◆ Problem
Verbatim, and with nothing else, reproduce the data below from its first line through the line containing "Computed backbone of".

(Extracted records)
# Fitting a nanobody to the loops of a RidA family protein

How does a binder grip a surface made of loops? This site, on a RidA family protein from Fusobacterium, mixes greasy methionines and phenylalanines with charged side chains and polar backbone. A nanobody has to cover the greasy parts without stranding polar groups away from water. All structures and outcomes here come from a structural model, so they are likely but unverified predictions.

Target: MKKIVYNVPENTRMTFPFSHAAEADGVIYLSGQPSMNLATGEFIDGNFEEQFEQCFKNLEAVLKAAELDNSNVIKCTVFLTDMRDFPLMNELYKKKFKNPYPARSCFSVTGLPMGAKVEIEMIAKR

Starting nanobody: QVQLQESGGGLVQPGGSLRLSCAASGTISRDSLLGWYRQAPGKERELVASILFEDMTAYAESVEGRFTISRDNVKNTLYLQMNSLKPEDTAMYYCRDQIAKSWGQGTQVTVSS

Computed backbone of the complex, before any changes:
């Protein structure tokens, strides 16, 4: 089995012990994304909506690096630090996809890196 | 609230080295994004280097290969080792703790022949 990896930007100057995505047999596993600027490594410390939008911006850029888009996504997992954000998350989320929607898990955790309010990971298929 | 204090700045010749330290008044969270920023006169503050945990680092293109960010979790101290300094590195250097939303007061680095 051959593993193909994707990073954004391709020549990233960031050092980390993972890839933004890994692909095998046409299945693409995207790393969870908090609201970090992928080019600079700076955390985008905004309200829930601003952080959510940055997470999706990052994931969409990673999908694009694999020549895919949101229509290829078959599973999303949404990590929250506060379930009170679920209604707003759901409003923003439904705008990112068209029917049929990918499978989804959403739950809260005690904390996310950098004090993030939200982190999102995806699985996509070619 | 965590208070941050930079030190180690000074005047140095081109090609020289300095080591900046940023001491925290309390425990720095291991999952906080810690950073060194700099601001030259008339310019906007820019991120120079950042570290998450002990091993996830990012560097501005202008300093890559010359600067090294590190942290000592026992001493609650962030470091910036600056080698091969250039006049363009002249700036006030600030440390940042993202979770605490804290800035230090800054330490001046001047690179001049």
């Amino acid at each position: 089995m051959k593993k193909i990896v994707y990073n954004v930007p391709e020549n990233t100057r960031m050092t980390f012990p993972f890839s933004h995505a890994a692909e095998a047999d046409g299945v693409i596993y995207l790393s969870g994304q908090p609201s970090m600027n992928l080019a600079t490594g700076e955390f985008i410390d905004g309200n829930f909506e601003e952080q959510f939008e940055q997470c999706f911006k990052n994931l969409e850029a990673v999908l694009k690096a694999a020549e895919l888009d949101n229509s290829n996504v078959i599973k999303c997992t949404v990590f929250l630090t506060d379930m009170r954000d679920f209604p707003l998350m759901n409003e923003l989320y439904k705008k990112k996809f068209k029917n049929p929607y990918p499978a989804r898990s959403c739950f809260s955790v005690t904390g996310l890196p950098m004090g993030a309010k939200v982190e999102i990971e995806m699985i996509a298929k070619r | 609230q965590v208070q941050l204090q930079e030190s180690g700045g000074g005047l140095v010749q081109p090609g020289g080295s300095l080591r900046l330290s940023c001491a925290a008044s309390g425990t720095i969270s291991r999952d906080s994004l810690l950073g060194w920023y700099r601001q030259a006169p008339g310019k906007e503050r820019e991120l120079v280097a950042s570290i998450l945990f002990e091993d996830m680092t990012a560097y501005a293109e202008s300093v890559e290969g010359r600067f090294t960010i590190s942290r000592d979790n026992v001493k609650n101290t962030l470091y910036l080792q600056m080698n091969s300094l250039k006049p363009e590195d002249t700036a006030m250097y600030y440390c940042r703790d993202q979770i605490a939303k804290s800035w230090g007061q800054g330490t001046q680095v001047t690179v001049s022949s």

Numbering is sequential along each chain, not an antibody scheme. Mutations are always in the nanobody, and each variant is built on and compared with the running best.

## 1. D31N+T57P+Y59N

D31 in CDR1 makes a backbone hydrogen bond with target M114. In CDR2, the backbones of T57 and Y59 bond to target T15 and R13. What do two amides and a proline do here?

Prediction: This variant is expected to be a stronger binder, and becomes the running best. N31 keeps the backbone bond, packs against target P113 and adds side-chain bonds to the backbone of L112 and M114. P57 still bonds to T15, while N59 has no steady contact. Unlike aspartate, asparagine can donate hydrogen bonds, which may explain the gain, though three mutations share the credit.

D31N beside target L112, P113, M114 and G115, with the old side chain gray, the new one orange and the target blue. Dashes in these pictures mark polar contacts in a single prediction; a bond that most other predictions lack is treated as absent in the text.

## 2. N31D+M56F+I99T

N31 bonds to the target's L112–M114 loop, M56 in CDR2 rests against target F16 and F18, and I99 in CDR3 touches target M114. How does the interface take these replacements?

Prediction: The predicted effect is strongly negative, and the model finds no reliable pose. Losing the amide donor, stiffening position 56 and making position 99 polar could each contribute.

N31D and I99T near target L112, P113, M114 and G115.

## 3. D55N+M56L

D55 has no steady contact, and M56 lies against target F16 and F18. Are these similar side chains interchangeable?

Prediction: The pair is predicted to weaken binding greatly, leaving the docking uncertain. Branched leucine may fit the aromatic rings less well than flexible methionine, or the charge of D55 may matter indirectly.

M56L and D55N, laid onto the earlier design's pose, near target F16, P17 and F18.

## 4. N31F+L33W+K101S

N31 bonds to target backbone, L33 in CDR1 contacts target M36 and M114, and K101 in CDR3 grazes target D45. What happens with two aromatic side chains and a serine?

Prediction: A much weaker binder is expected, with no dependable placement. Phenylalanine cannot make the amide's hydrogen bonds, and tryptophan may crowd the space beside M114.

◆ Result of the task
# Fitting a nanobody to the loops of a RidA family protein

How does a binder grip a surface made of loops? This site, on a RidA family protein from Fusobacterium, mixes greasy methionines and phenylalanines with charged side chains and polar backbone. A nanobody has to cover the greasy parts without stranding polar groups away from water. All structures and outcomes here come from a structural model, so they are likely but unverified predictions.

Target: MKKIVYNVPENTRMTFPFSHAAEADGVIYLSGQPSMNLATGEFIDGNFEEQFEQCFKNLEAVLKAAELDNSNVIKCTVFLTDMRDFPLMNELYKKKFKNPYPARSCFSVTGLPMGAKVEIEMIAKR

Starting nanobody: QVQLQESGGGLVQPGGSLRLSCAASGTISRDSLLGWYRQAPGKERELVASILFEDMTAYAESVEGRFTISRDNVKNTLYLQMNSLKPEDTAMYYCRDQIAKSWGQGTQVTVSS

Computed backbone of the complex, before any changes:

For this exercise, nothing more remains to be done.